PROBLEM DESCRIPTION — In the entries, find all lines that hold the word "Result" and copy them.
─── DATA FOR REVIEW ───
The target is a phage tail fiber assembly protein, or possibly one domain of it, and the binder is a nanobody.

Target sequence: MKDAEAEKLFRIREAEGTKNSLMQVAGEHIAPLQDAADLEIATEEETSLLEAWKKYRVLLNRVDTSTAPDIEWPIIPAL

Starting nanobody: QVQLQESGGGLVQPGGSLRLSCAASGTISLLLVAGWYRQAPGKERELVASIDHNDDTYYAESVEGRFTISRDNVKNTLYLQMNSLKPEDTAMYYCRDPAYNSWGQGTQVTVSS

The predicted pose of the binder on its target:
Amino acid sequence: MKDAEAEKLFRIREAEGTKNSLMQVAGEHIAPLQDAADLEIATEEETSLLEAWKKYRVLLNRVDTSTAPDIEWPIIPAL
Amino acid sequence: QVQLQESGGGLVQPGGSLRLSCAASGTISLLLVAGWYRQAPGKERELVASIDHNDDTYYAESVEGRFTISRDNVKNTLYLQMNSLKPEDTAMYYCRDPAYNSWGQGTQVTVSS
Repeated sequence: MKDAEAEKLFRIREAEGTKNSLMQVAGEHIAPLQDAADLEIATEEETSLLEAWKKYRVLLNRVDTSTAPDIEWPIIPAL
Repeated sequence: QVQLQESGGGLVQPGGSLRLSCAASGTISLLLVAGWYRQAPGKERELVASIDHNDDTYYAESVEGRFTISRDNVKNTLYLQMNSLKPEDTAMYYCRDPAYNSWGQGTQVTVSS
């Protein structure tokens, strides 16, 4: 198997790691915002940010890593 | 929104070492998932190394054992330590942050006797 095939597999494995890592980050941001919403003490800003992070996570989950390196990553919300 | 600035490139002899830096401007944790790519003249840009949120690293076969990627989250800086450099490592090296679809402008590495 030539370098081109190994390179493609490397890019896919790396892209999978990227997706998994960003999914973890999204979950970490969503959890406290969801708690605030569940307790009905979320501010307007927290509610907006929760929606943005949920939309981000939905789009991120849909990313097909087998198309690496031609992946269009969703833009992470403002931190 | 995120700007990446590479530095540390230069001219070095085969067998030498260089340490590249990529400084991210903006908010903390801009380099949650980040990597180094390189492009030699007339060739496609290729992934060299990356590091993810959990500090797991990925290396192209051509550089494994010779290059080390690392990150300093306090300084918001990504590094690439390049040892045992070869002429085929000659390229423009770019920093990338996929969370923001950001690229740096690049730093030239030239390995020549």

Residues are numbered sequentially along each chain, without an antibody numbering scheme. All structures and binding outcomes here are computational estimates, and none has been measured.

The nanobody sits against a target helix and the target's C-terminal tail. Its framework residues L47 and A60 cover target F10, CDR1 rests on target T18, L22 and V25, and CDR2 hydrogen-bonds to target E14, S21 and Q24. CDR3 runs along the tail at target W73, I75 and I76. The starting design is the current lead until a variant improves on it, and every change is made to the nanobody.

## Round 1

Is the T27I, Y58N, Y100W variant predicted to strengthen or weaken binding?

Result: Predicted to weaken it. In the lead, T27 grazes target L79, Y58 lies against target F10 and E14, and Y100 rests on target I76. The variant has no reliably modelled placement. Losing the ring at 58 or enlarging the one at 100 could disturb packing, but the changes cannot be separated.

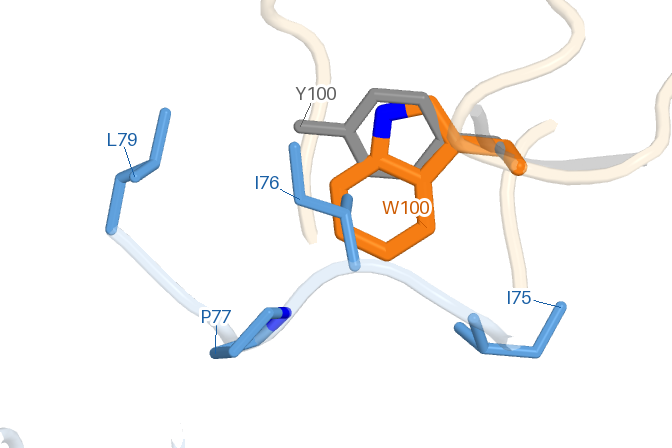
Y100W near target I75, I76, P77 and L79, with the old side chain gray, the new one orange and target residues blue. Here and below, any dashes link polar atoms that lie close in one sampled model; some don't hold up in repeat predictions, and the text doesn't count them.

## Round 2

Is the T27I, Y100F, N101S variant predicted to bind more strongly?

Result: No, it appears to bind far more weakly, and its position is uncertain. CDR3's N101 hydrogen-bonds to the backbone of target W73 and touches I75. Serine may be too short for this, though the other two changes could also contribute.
───
OUTPUT OF THE EXERCISE —
Result: Predicted to weaken it. In the lead, T27 grazes target L79, Y58 lies against target F10 and E14, and Y100 rests on target I76. The variant has no reliably modelled placement. Losing the ring at 58 or enlarging the one at 100 could disturb packing, but the changes cannot be separated.
Result: No, it appears to bind far more weakly, and its position is uncertain. CDR3's N101 hydrogen-bonds to the backbone of target W73 and touches I75. Serine may be too short for this, though the other two changes could also contribute.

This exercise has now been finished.